Data extracted from a collection

•••

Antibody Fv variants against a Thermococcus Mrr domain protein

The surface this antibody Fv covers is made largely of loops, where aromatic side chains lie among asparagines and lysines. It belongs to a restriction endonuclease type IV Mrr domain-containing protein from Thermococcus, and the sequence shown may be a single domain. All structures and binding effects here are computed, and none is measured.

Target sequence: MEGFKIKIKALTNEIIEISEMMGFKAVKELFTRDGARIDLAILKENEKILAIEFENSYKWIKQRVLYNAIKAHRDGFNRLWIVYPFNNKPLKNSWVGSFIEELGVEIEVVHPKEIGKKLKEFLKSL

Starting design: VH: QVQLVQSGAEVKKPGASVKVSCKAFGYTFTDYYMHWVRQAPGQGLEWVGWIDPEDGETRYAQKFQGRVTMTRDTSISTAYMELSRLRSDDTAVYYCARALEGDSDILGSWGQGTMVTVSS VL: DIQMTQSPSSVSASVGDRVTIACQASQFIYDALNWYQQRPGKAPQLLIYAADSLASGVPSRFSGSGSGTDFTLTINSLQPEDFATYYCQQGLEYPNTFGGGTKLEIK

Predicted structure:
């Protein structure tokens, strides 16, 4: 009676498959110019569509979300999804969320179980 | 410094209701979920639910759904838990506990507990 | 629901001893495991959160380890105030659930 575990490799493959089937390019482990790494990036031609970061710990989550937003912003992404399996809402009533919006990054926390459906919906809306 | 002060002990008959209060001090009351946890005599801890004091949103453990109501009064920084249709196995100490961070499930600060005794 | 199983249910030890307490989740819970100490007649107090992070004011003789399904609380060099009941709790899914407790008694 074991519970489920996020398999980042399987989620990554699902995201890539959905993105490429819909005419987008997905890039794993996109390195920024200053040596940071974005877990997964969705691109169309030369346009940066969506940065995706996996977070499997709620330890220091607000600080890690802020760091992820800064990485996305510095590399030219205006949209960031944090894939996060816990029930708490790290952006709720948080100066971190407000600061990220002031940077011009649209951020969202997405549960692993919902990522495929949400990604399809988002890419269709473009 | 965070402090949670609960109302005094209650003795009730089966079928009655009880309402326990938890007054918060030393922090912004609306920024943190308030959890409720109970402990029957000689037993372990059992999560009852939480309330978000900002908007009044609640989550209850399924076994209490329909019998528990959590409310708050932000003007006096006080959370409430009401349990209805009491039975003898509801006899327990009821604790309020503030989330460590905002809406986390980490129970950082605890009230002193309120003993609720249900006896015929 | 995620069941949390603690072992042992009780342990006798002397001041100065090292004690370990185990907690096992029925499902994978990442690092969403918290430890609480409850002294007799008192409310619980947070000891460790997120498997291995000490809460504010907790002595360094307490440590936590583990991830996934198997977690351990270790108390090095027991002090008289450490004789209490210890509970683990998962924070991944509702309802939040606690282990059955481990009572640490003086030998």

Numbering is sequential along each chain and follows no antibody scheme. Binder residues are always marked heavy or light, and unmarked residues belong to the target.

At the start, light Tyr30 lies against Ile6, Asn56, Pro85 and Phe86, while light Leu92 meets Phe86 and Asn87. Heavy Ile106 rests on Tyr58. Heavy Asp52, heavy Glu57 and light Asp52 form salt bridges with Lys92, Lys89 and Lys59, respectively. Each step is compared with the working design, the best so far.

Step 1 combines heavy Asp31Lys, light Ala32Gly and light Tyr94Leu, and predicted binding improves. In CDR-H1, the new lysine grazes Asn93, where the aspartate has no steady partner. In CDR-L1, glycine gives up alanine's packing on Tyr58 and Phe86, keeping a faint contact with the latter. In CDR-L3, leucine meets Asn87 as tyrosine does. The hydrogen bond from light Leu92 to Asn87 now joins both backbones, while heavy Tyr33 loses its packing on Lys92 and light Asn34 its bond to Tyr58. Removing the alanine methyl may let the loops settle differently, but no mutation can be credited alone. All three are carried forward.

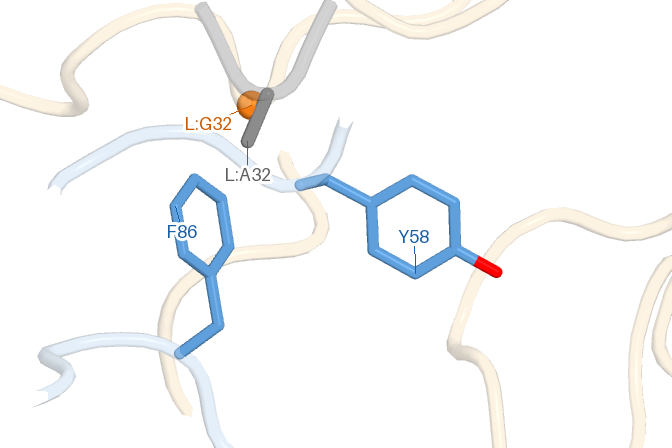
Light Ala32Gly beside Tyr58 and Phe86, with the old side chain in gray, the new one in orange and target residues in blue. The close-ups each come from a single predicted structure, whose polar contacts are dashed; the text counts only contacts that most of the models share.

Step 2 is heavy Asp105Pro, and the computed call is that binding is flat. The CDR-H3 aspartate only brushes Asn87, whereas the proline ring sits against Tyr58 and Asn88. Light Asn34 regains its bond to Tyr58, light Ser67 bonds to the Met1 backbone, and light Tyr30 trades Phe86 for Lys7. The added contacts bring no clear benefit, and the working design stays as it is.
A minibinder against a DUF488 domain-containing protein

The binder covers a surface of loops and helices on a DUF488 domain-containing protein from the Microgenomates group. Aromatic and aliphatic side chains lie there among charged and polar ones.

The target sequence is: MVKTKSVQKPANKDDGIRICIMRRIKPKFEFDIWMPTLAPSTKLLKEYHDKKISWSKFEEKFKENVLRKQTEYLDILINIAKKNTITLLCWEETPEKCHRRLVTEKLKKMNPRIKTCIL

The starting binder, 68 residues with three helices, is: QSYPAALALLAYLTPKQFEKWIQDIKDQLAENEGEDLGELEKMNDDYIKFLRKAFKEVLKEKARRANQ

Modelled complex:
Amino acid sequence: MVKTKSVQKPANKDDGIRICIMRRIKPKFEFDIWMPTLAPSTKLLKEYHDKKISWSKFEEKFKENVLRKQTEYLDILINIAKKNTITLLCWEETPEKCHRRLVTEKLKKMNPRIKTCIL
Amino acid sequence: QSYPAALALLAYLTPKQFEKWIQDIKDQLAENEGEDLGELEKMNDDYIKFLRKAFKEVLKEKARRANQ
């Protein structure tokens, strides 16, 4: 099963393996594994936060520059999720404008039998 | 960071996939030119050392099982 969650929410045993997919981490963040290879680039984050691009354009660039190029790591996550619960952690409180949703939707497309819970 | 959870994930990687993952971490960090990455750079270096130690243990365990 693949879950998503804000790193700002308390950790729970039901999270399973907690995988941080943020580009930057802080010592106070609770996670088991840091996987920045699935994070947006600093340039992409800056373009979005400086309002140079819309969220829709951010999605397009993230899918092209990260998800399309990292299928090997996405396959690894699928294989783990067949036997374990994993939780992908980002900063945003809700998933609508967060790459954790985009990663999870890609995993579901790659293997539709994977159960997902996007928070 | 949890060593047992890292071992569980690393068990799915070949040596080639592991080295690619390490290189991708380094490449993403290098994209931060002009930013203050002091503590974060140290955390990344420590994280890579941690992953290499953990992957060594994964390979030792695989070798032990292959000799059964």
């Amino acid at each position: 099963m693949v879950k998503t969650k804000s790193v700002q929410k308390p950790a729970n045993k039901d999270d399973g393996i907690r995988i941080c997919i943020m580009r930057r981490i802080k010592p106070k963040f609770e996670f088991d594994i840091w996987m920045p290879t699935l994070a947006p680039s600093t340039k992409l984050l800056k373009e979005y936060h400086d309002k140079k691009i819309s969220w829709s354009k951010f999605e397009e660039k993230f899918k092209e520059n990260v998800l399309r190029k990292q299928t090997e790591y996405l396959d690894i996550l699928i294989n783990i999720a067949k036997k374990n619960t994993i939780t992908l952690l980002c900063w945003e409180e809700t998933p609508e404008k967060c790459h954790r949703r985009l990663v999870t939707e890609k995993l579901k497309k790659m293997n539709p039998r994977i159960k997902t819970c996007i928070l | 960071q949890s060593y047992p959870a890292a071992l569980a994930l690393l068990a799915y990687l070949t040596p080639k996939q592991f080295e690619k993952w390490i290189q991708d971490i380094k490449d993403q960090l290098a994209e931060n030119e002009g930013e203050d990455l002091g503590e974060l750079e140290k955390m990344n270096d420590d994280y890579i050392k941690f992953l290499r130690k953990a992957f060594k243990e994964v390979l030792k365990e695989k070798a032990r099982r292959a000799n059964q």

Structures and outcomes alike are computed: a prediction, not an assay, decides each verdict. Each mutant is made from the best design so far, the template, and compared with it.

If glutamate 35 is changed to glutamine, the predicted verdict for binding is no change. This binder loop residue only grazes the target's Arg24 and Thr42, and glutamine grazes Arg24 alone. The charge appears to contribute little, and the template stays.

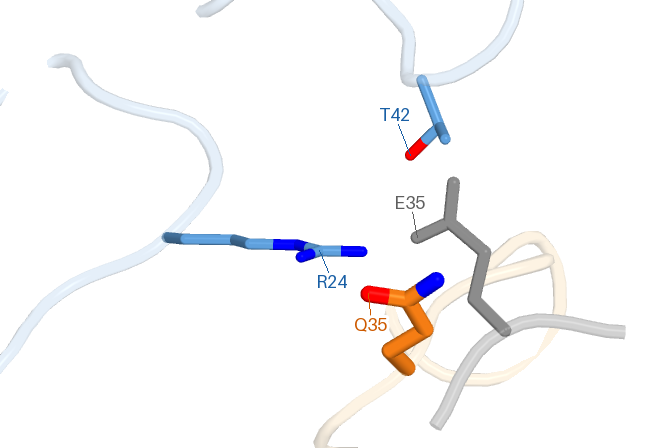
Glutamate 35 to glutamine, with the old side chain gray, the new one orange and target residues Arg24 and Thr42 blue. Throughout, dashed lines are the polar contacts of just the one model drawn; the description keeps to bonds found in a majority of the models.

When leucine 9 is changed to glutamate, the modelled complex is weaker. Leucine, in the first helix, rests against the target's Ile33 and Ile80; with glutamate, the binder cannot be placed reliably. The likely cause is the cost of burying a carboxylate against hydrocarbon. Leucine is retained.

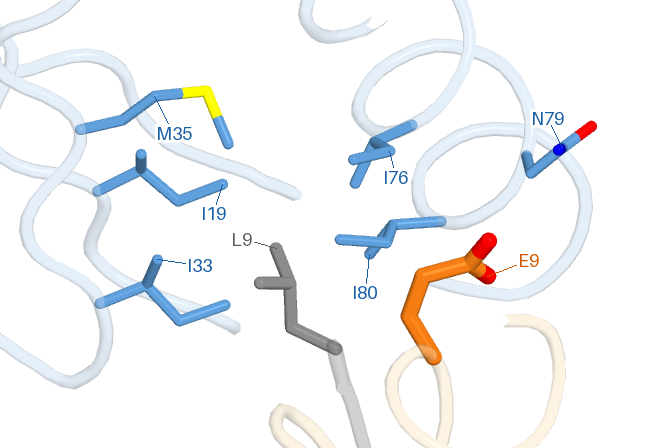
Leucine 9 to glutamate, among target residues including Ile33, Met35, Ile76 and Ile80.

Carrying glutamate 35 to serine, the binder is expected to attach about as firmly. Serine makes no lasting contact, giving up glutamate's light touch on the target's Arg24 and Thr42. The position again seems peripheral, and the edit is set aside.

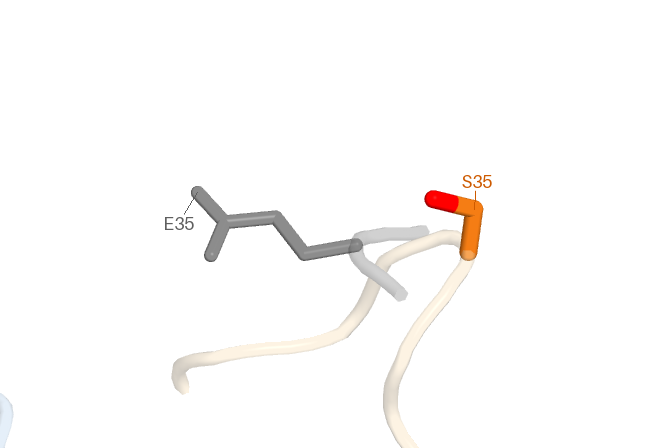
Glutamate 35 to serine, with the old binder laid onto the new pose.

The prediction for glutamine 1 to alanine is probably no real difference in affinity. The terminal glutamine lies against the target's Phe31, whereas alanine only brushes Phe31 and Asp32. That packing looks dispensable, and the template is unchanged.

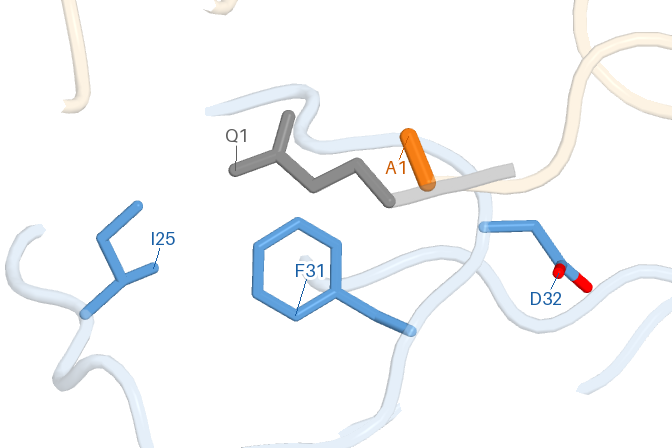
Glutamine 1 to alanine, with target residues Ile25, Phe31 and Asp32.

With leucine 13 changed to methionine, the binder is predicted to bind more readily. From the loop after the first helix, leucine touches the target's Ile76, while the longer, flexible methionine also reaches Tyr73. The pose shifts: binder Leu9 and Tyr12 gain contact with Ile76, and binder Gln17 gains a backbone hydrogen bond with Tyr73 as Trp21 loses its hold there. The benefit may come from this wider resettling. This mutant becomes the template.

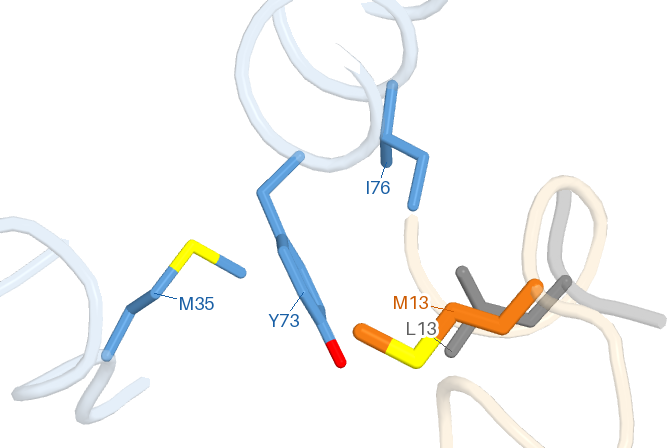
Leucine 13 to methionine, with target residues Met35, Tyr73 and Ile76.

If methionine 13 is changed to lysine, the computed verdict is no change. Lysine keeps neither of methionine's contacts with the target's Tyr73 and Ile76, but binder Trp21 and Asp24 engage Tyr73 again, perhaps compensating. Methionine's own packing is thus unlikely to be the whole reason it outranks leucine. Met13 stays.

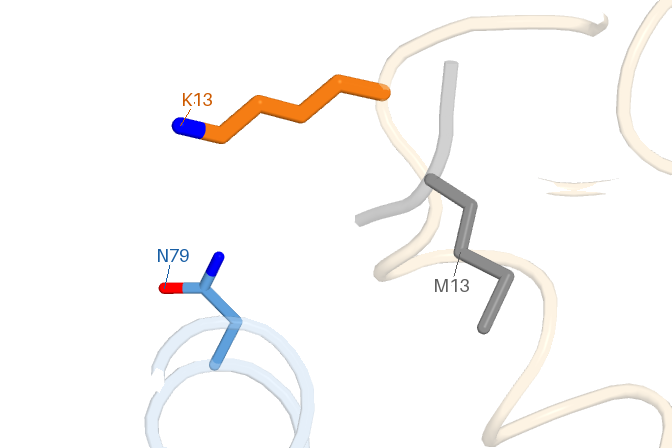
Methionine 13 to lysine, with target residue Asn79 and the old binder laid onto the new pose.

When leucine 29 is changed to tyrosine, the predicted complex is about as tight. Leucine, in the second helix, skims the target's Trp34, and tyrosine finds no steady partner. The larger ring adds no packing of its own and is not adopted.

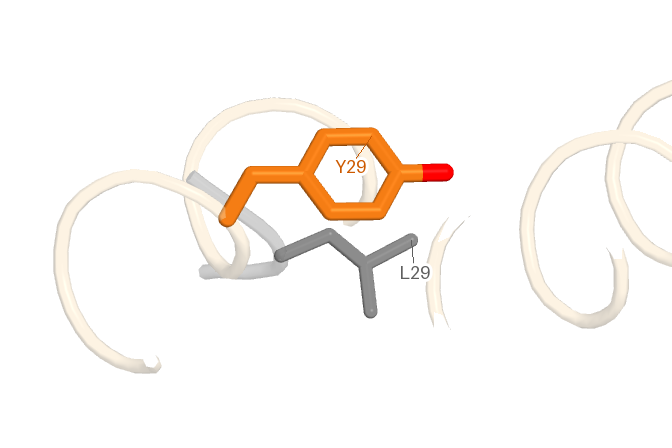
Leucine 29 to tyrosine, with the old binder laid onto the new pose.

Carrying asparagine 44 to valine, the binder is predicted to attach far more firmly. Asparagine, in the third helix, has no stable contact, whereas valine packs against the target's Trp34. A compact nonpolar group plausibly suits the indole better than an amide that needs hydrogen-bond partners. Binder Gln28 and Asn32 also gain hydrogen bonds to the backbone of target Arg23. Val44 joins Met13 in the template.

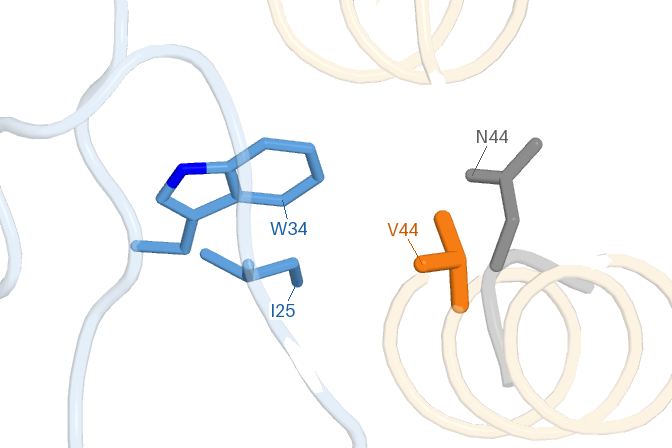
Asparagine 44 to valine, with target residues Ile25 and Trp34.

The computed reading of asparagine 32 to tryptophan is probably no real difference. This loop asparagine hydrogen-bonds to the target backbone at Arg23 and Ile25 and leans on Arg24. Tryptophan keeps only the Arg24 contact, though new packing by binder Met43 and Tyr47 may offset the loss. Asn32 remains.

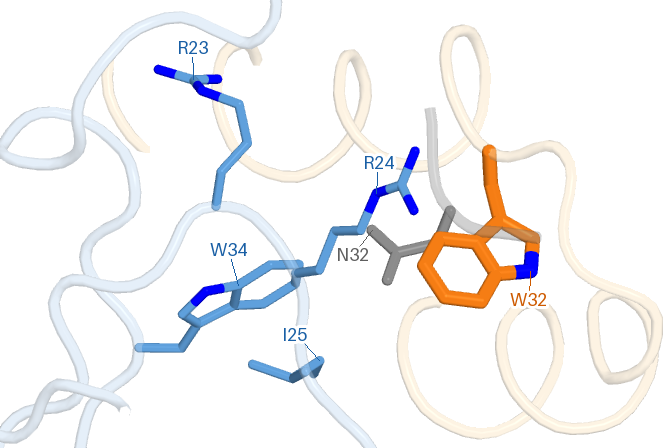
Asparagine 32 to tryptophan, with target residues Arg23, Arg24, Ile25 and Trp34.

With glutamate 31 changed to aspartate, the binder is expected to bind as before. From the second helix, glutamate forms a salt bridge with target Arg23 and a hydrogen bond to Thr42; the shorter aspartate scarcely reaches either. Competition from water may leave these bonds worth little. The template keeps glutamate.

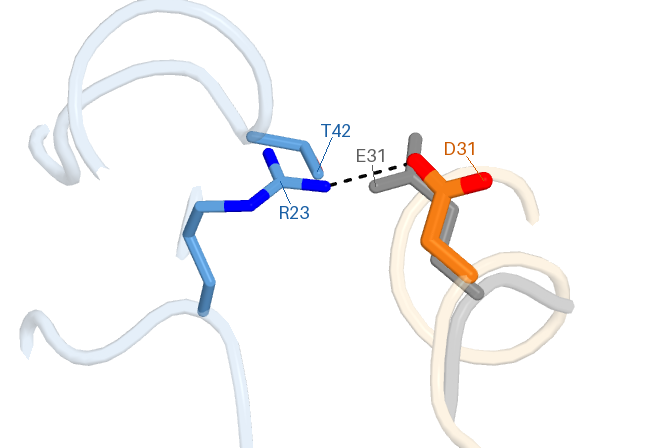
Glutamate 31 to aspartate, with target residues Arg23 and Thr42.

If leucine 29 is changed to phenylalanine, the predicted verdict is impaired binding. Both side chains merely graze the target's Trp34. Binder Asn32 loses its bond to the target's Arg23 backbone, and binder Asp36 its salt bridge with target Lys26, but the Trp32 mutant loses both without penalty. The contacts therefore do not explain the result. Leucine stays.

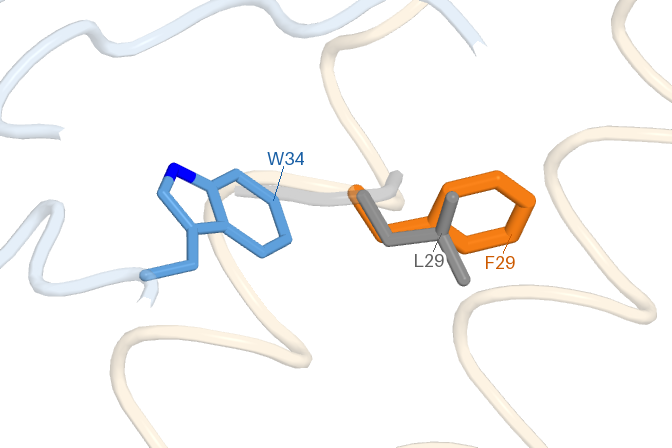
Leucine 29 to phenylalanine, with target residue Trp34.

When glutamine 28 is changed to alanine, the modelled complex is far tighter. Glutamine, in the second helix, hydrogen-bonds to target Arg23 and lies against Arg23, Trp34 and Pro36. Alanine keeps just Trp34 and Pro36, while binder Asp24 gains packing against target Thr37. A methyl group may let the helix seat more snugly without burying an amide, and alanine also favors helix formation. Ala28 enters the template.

•••

| How to complete this task |
Each line from the one containing "Asparagine 44 to valine, with" through the end of the records above is to be retyped exactly, with the pictures omitted and nothing added.

| Exercise result |
Asparagine 44 to valine, with target residues Ile25 and Trp34.

The computed reading of asparagine 32 to tryptophan is probably no real difference. This loop asparagine hydrogen-bonds to the target backbone at Arg23 and Ile25 and leans on Arg24. Tryptophan keeps only the Arg24 contact, though new packing by binder Met43 and Tyr47 may offset the loss. Asn32 remains.

Asparagine 32 to tryptophan, with target residues Arg23, Arg24, Ile25 and Trp34.

With glutamate 31 changed to aspartate, the binder is expected to bind as before. From the second helix, glutamate forms a salt bridge with target Arg23 and a hydrogen bond to Thr42; the shorter aspartate scarcely reaches either. Competition from water may leave these bonds worth little. The template keeps glutamate.

Glutamate 31 to aspartate, with target residues Arg23 and Thr42.

If leucine 29 is changed to phenylalanine, the predicted verdict is impaired binding. Both side chains merely graze the target's Trp34. Binder Asn32 loses its bond to the target's Arg23 backbone, and binder Asp36 its salt bridge with target Lys26, but the Trp32 mutant loses both without penalty. The contacts therefore do not explain the result. Leucine stays.

Leucine 29 to phenylalanine, with target residue Trp34.

When glutamine 28 is changed to alanine, the modelled complex is far tighter. Glutamine, in the second helix, hydrogen-bonds to target Arg23 and lies against Arg23, Trp34 and Pro36. Alanine keeps just Trp34 and Pro36, while binder Asp24 gains packing against target Thr37. A methyl group may let the helix seat more snugly without burying an amide, and alanine also favors helix formation. Ala28 enters the template.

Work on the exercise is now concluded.